El ruido y el alcance
Lo que más me impresiona es la diferencia entre impacto y alcance. Una protesta física puede generar un ruido tremendo en un barrio, tal vez en una ciudad. Puede bloquear calles, interrumpir actividades y llamar la atención de los noticieros. Pero al final, su eco suele quedarse en un territorio limitado.
En cambio, una idea bien explicada en redes, un video que condense el malestar de miles, o un movimiento organizado desde la comunicación digital puede llegar a cualquier país, a cualquier persona, sin la necesidad de poner a nadie en riesgo. Me pregunto cuántas causas legítimas se quedan cortas por aferrarse a la dinámica tradicional y no aprovechar la potencia de lo digital.
No es lo mismo desahogarse en un cartel que construir un mensaje capaz de viajar, multiplicarse y provocar reflexión sin depender de la fricción del cuerpo a cuerpo.
Cuando el reclamo se confunde con el desorden
Hay algo que siempre me incomoda, y lo digo sin ánimo de señalar a nadie: cada vez que una protesta deriva en destrucción de comercios o quema de contenedores, el reclamo pierde claridad. ¿Cómo saber qué se está pidiendo cuando lo que queda en la memoria colectiva es el destrozo?
Esa mezcla de frustración y enojo es entendible; somos humanos. Pero me pregunto si, como sociedad, no deberíamos revisar cuándo una manifestación deja de ser un mensaje y se convierte en ruido que perjudica a personas que no tienen nada que ver.

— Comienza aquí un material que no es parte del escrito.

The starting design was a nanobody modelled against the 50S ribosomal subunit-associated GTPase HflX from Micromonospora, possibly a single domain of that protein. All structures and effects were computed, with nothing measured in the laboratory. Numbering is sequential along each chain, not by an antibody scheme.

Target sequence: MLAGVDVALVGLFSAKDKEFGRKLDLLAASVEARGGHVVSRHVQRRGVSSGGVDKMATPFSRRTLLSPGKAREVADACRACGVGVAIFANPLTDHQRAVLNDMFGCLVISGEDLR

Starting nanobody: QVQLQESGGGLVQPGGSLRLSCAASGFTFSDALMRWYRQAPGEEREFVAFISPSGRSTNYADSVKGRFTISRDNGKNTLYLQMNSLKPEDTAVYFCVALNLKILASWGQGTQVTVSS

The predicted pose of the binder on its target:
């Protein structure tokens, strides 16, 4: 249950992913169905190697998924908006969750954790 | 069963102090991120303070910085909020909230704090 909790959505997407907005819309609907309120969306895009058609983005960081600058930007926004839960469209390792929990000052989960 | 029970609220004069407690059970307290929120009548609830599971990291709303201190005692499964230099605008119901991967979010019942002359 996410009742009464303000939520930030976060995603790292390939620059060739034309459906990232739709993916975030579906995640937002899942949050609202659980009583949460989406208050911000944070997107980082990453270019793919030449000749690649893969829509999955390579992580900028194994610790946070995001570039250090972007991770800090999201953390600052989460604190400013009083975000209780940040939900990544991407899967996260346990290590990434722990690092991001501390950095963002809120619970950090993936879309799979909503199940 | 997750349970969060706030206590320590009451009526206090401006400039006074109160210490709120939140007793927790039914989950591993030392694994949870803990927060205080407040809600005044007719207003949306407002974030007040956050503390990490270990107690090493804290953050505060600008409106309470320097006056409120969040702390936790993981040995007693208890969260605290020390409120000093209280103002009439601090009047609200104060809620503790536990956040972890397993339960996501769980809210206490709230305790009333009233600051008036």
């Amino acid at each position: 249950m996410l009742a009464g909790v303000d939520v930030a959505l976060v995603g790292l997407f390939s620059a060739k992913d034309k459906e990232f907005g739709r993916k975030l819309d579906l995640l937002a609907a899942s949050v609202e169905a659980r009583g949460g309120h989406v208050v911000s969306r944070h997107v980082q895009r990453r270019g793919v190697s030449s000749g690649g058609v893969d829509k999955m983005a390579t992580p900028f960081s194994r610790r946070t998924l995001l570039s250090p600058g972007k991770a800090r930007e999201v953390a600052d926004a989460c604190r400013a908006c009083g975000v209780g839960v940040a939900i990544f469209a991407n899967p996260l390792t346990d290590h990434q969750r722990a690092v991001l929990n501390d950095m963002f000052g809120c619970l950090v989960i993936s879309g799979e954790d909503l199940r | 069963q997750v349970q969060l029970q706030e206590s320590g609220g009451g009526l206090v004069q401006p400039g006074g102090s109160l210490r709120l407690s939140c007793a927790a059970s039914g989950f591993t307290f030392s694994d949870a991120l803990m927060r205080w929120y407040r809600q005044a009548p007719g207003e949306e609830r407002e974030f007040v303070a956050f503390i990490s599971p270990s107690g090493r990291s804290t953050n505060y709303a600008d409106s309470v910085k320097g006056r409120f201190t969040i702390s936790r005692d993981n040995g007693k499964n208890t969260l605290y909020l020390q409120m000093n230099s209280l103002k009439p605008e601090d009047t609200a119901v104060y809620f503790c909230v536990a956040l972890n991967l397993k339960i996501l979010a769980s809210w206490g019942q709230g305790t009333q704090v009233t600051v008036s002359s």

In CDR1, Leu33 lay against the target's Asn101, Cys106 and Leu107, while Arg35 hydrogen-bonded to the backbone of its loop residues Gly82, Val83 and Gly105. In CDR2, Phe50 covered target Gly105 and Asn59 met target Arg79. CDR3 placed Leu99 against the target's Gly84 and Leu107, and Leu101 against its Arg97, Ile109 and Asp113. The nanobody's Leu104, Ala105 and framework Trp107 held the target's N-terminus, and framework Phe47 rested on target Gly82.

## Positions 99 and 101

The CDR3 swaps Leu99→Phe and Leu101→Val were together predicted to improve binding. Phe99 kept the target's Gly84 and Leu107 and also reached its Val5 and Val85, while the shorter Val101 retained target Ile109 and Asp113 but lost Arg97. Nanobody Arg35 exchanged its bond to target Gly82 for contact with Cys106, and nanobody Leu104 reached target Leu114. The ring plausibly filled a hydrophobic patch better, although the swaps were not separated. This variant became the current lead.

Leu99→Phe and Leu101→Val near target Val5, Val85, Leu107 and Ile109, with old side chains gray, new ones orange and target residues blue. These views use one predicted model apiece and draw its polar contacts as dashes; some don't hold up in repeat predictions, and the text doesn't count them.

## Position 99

Y aquí es donde mi duda toma fuerza: si contamos con herramientas modernas, pacíficas, accesibles y globales para amplificar un mensaje, ¿por qué seguimos aceptando como inevitables escenarios que dañan a terceros?
Lo que podría venir
No creo que las protestas deban desaparecer. Sería ingenuo pensarlo. La presencia física tiene un simbolismo potente, una energía que internet no puede replicar. Pero sí creo que estamos en un punto en el que necesitamos repensar la forma. No para silenciar a nadie, sino para que el mensaje llegue más lejos y con menos ruido.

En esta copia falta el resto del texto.